There is a high barrier to entry when working with remote sensing data for machine learning (ML) research.
This is especially true for level 1 data which is typically raw radiance observations.
There are often many domain-specific transformations that can completely make or break the success of the ML task.
rs_tools
seeks to lower the barrier to entry cost for ML researchers to make meaningful progress when dealing with remote sensing data.
It features a standardized, transparent and flexible procedure for defining data and evaluation pipelines for data-intensive level 1 data products.
Agnostic Toolbox of Functions
We provide a suite of useful functions which can be used to clean level-1 remote sensing data to be used for downstream tasks. It is an agnostic suite of functions that can be piped together to create preprocessing and evaluation chains. We take care of all of the nitty-gritty details which are often common for these types of datasets. However, we take care not to hard-code anything and try to be as transparent as possible so that users can understand and modify the scripts for their own use cases.
Pipelines
We provide some hydra-integrated pipelines which allow users to do some high-level processing to produce ML-ready datasets. We follow best principles to be as agnostic as possible so that users are not bound by any ML-framework. In addition, we provide many small bite-sized functions which users can piece together in their own way for their own applications.
Data Downloader
With a few simple commands, we can download some raw level 1 data products with minimum preprocessing. We currently have data downloaders for MODIS Level 1 data, MSG Level 1 data, and GOES16 Level 1 data.
A user can get started right away by simply running the following snippet in the command line.
# GOES 16
python rs_tools satellite=goes stage=download
# MODIS - AQUA (or TERRA)
python rs_tools satellite=aqua stage=download
# MSG
python rs_tools satellite=msg stage=download
Analysis-Ready Data
We have scripts to generate some analysis-ready data. These are datasets that have been harmonized under a common data structure. We try to keep as much meta-data as possible which could be useful for downstream tasks, e.g., coordinates, time stamps, units and cloud masks.
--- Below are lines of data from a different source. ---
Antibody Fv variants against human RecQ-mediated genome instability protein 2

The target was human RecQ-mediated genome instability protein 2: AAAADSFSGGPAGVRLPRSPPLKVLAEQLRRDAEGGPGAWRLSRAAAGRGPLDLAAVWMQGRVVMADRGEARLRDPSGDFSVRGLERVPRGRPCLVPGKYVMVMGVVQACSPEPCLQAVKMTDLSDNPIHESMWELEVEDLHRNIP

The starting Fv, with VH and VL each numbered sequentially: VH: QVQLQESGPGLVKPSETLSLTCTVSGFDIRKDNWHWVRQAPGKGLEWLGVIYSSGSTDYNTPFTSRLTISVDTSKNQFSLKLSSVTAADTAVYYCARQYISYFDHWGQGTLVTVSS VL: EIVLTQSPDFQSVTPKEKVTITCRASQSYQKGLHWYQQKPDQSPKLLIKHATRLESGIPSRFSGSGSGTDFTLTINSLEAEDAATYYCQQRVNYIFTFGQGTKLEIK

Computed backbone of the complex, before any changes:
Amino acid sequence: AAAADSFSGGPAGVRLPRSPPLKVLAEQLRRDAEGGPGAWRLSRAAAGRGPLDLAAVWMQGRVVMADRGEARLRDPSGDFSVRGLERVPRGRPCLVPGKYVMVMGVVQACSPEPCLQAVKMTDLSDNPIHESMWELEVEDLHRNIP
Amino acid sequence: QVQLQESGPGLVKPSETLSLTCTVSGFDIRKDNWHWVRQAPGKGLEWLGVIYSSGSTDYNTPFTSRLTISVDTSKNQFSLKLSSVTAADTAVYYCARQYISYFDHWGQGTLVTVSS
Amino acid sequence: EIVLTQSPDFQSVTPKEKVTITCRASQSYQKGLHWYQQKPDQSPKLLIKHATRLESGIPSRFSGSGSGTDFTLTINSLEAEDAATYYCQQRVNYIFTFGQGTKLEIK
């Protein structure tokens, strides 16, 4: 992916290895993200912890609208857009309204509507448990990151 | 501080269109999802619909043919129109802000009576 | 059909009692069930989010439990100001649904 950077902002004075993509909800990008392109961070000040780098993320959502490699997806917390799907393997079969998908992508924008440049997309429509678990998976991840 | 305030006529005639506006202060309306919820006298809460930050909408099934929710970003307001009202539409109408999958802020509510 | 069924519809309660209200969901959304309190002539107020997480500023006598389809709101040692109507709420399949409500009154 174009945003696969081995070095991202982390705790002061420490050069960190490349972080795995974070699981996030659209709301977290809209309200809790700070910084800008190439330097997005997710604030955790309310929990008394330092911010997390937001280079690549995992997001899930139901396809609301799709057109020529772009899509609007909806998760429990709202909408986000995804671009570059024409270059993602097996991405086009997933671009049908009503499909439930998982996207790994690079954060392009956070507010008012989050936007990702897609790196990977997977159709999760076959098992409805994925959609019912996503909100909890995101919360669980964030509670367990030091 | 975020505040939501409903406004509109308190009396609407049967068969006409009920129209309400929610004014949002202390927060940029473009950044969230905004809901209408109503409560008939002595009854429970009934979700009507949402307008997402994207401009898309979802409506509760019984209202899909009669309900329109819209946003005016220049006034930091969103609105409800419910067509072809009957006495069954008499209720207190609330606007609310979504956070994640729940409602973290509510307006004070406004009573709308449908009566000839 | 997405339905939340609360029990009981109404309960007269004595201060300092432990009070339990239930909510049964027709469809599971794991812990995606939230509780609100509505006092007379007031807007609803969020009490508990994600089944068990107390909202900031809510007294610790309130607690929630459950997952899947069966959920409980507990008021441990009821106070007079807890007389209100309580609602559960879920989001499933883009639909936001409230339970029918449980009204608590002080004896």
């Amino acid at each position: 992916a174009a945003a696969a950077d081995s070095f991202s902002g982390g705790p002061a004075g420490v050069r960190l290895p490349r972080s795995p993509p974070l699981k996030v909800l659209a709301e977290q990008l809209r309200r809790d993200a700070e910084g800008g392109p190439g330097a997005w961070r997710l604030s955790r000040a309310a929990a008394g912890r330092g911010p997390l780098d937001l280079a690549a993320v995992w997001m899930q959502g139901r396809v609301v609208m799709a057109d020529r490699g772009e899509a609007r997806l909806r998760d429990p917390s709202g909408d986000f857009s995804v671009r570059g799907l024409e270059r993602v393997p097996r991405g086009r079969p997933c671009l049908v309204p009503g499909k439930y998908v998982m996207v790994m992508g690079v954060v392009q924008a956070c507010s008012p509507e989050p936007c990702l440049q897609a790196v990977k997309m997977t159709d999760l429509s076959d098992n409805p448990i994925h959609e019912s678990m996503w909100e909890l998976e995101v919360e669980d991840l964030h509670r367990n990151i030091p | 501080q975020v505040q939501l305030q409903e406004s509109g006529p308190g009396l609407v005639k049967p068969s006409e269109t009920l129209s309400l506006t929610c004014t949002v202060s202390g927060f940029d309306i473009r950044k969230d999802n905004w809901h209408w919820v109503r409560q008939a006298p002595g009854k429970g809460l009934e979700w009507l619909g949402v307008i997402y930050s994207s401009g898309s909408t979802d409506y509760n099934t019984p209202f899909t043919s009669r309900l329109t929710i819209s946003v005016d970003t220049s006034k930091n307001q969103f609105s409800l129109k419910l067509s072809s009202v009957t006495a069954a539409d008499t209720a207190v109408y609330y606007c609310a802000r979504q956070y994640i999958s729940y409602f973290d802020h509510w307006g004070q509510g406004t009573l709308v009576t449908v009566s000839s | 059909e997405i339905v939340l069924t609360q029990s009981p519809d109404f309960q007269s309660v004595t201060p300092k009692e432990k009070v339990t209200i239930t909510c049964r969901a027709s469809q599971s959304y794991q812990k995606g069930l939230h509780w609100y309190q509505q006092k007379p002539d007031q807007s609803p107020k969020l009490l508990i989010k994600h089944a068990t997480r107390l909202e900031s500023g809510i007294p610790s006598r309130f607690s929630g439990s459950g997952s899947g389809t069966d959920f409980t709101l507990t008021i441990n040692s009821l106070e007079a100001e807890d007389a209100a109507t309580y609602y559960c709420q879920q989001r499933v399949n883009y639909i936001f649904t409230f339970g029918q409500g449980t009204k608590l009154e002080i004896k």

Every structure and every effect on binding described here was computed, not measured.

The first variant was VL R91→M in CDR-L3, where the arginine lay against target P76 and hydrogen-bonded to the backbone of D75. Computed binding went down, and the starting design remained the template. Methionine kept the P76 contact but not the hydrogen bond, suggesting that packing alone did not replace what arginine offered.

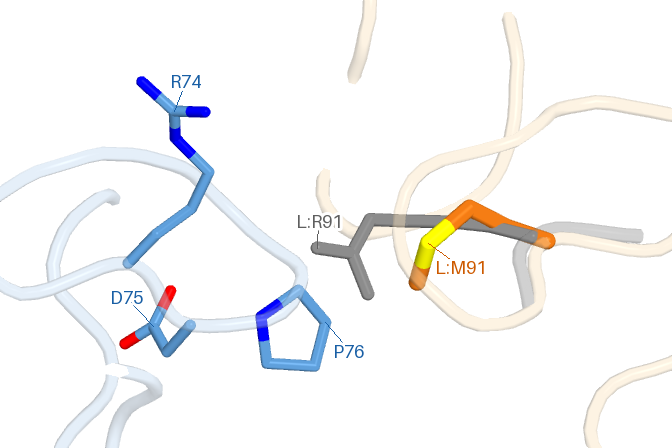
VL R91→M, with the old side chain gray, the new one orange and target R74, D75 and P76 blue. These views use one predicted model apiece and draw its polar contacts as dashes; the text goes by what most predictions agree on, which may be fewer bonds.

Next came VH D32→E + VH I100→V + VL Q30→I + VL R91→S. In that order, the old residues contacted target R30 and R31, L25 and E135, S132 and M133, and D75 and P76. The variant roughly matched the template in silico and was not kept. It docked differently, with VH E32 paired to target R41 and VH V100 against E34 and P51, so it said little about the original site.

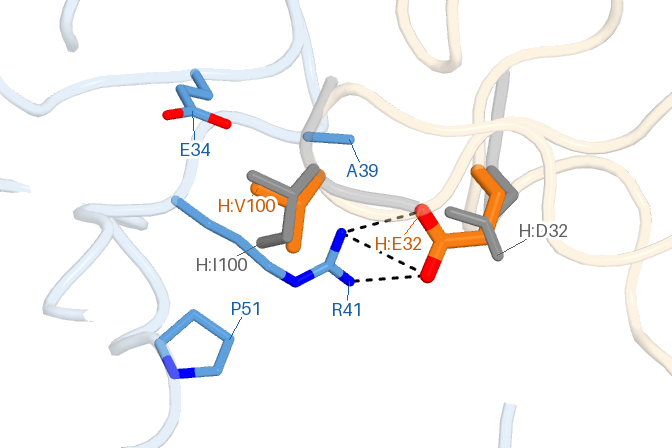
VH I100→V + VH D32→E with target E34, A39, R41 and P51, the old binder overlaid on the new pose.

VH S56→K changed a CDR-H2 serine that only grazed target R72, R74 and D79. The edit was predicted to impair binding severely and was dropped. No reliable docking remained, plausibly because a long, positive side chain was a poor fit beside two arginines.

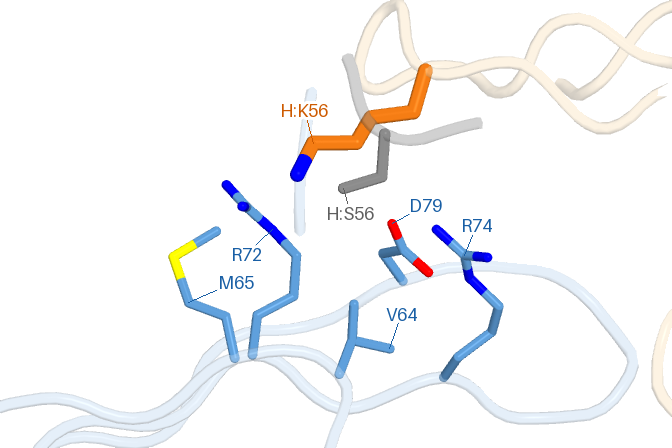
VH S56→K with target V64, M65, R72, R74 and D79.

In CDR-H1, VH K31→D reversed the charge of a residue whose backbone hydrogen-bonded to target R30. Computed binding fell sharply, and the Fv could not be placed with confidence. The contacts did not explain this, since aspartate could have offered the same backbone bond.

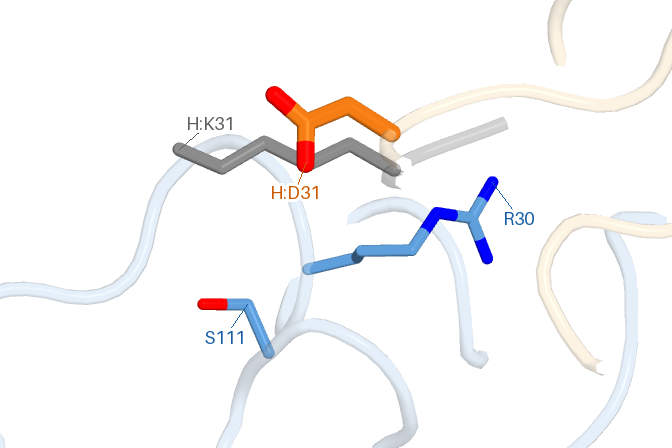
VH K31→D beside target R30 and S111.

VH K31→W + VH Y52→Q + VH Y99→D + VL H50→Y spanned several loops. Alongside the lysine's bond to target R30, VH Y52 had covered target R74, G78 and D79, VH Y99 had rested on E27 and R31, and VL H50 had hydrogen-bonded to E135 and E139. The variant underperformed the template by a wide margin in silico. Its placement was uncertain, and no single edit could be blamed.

A user can do some further analysis on these
A user can get started right away by simply running the following snippet in the command line.
# GOES16
python rs_tools satellite=goes stage=geoprocess
# MODIS - AQUA (or TERRA)
python rs_tools satellite=aqua stage=geoprocess
# MSG
python rs_tools satellite=msg stage=geoprocess
For more examples, see our pipelines sections for MODIS, MSG and GOES16.
Machine-Learning Ready Data
We also feature some ML-Ready data which is immediately ready for ML-specific tasks. These are data that have already been divided into patches which sufficiently span the space for the ML task. A user can user whichever ML dataset/dataloader framework that they choose.
A user can get started right away by simply running the following snippet in the command line.
# GOES16
python rs_tools satellite=goes stage=patch
# MODIS - AQUA (or TERRA)
python rs_tools satellite=aqua stage=patch
# MSG
python rs_tools satellite=msg stage=patch
Use Case: Instrument-to-Instrument Translation (Work In Progress)
We also feature an Instrument-2-Instrument translation use-case. See github/InstrumentToInstrument repo for more details. In the rs-tools library, we have a simple example training script.